How can I plot the empirical CDF of an array of numbers in matplotlib in Python? I'm looking for the cdf analog of pylab's "hist" function.
One thing I can think of is:
from scipy.stats import cumfreq
a = array([...]) # my array of numbers
num_bins = 20
b = cumfreq(a, num_bins)
plt.plot(b)
Is that correct though? Is there an easier/better way?
thanks.
If you like linspace
and prefer one-liners, you can do:
plt.plot(np.sort(a), np.linspace(0, 1, len(a), endpoint=False))
Given my tastes, I almost always do:
# a is the data array
x = np.sort(a)
y = np.arange(len(x))/float(len(x))
plt.plot(x, y)
Which works for me even if there are >O(1e6)
data values.
If you really need to down sample I'd set
x = np.sort(a)[::down_sampling_step]
Edit to respond to comment/edit on why I use endpoint=False
or the y
as defined above.
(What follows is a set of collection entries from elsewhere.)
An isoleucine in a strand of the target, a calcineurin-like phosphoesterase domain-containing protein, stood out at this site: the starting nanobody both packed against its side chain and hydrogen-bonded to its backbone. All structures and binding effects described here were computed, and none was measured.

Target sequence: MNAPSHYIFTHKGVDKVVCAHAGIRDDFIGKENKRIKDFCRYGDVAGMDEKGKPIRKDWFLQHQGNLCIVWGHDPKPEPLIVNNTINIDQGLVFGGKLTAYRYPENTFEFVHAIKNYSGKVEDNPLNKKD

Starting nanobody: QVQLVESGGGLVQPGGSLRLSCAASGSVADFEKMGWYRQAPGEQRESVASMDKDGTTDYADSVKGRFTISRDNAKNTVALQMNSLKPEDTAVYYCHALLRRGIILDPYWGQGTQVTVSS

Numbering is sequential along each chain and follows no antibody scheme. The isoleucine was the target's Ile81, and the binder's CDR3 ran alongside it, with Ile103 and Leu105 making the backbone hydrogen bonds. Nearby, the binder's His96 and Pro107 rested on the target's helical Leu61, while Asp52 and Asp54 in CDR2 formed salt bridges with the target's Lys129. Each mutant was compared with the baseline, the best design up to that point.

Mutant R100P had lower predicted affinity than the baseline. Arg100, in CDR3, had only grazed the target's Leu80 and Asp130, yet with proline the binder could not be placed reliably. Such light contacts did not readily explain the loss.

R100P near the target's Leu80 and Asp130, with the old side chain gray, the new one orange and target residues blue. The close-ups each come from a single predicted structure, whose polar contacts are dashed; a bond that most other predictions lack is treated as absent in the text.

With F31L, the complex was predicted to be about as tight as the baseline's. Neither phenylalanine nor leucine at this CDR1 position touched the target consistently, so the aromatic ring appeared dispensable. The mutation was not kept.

The following are some technical details.
The empirical CDF is usually formally defined as
CDF(x) = "number of samples <= x"/"number of samples"
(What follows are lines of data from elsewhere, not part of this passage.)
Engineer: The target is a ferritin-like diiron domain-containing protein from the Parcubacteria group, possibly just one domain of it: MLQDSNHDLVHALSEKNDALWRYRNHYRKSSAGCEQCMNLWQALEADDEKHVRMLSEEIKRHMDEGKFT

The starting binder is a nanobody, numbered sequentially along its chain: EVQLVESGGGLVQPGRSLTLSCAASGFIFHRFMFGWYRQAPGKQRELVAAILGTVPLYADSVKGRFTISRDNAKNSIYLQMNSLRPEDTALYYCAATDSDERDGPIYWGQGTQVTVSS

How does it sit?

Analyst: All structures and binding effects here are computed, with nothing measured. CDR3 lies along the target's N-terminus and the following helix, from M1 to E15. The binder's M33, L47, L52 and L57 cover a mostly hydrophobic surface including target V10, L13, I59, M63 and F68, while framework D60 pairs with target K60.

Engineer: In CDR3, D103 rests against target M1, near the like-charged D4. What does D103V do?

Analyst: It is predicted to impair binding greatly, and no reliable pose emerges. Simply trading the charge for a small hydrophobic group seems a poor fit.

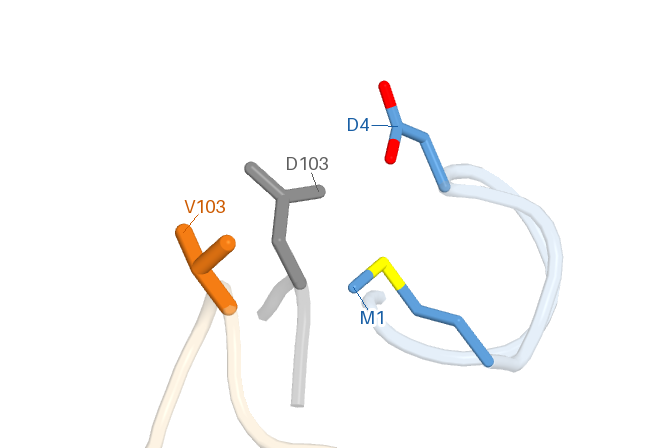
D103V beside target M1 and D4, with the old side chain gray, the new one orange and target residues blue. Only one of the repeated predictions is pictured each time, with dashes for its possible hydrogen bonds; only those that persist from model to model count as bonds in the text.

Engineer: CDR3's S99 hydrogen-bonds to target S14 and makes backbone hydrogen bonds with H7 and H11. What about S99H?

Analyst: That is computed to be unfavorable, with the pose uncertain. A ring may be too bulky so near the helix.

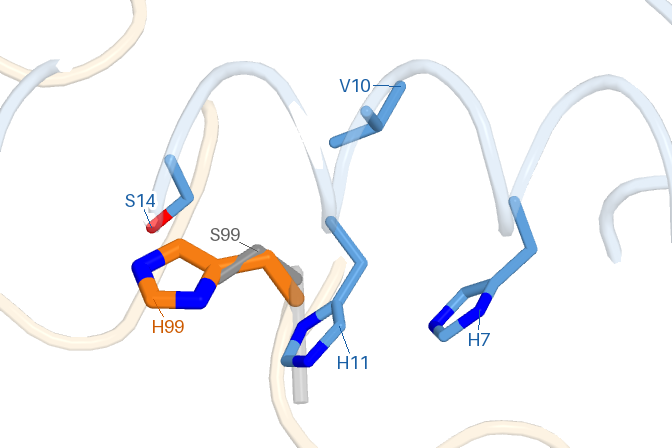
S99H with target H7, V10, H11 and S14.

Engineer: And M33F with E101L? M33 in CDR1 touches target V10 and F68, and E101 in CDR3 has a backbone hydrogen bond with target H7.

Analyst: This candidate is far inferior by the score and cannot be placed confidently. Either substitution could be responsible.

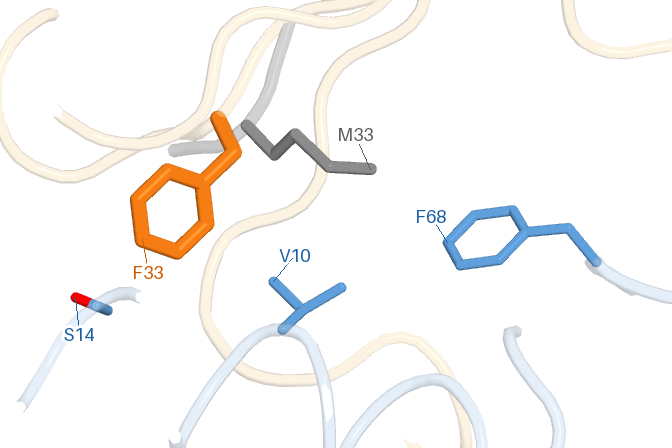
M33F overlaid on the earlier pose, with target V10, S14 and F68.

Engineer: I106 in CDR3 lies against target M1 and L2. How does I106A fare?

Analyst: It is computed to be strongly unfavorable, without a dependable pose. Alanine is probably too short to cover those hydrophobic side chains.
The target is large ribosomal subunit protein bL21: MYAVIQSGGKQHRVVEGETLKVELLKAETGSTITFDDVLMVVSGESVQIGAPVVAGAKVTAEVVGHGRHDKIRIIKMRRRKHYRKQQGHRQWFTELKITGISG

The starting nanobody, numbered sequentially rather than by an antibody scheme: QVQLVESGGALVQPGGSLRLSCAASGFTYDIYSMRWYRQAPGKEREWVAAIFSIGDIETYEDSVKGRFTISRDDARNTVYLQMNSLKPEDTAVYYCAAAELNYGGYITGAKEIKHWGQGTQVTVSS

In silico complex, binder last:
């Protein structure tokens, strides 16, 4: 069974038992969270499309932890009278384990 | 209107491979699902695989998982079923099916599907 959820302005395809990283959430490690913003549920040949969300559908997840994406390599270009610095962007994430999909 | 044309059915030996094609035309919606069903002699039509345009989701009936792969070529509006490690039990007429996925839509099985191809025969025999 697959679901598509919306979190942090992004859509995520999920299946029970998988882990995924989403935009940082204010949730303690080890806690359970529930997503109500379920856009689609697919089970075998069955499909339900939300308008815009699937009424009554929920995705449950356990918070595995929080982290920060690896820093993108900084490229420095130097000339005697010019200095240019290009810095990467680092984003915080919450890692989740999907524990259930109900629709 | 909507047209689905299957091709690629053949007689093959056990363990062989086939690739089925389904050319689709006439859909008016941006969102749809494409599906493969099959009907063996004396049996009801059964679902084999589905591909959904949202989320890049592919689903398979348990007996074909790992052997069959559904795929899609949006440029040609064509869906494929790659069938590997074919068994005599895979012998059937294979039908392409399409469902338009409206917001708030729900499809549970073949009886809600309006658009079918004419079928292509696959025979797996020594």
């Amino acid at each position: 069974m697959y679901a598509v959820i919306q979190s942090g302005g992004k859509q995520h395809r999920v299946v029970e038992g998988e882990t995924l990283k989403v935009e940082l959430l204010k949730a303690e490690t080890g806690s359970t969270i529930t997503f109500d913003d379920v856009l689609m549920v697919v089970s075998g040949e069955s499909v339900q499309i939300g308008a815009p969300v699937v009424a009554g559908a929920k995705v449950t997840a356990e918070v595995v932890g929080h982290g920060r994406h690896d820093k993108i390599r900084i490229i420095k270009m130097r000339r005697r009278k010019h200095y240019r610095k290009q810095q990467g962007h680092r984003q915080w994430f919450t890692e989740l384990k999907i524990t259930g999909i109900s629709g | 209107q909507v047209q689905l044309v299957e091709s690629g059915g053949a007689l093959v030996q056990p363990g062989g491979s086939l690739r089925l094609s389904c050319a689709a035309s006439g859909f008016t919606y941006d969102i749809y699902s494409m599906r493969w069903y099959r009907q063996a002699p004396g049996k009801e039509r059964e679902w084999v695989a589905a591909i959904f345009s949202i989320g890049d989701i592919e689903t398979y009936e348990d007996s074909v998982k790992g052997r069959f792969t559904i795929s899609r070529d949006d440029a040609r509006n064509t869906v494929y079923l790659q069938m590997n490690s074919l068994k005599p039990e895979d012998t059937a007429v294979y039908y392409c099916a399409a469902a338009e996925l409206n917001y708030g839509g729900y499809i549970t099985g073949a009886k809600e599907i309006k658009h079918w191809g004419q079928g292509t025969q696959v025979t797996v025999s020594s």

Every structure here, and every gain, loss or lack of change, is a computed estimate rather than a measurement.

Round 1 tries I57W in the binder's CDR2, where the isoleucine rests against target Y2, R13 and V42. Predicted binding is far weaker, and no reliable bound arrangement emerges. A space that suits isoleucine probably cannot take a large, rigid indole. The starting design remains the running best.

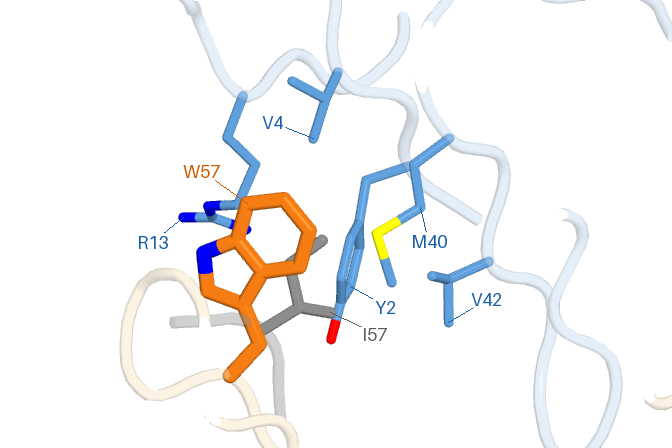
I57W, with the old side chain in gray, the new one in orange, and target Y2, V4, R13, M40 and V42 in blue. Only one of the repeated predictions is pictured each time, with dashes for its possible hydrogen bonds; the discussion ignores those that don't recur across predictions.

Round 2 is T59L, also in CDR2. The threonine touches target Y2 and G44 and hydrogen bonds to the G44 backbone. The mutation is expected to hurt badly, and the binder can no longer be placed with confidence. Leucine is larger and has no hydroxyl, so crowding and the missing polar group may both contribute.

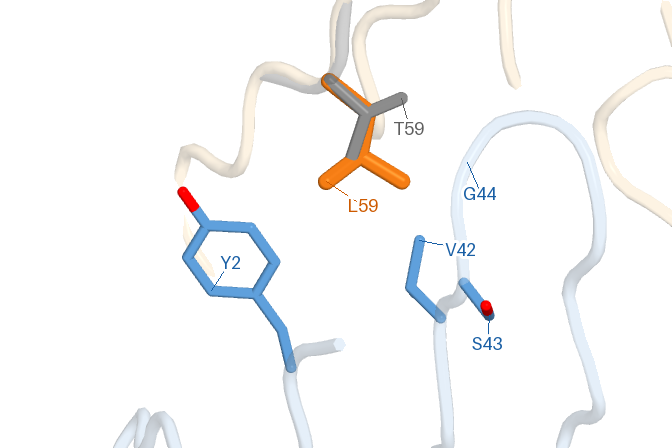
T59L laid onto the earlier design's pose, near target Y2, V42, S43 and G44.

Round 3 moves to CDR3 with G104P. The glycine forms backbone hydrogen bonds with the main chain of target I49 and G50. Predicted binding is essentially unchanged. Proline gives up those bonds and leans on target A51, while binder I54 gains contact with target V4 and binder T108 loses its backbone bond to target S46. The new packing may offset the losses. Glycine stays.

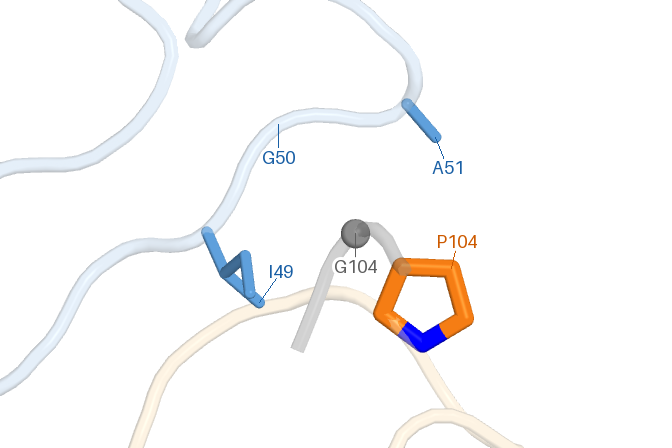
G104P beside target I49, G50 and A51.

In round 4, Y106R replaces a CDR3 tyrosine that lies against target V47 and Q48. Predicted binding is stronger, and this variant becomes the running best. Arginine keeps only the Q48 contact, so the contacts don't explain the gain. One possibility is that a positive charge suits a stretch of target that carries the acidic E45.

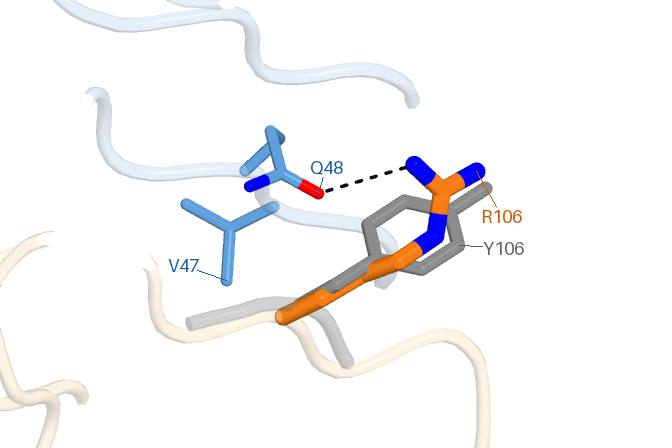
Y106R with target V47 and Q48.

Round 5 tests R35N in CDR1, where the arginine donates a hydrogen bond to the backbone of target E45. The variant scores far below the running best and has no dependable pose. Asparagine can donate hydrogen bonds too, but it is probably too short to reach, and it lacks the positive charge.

in order to exactly match this formal definition you would need to use y = np.arange(1,len(x)+1)/float(len(x))
so that we get
y = [1/N, 2/N ... 1]
. This estimator is an unbiased estimator that will converge to the true CDF in the limit of infinite samples Wikipedia ref..
I tend to use y = [0, 1/N, 2/N ... (N-1)/N]
since (a) it is easier to code/more idomatic, (b) but is still formally justified since one can always exchange CDF(x)
with 1-CDF(x)
in the convergence proof, and (c) works with the (easy) downsampling method described above.
In some particular cases it is useful to define
y = (arange(len(x))+0.5)/len(x)
which is intermediate between these two conventions. Which, in effect, says "there is a 1/(2N)
chance of a value less than the lowest one I've seen in my sample, and a 1/(2N)
chance of a value greater than the largest one I've seen so far.
Note that the selection of this convention interacts with the where
parameter used in the plt.step
, if it seems more useful to display
the CDF as a piecwise constant function. In order to exactly match the formal definition mentioned above, one would need to use where=pre
the suggested y=[0,1/N..., 1-1/N]
convention, or where=post
with the y=[1/N, 2/N ... 1]
convention, but not the other way around.
However, for large samples, and reasonable distributions, the convention given in the main body of the answer is easy to write, is an unbiased estimator of the true CDF, and works with the downsampling methodology.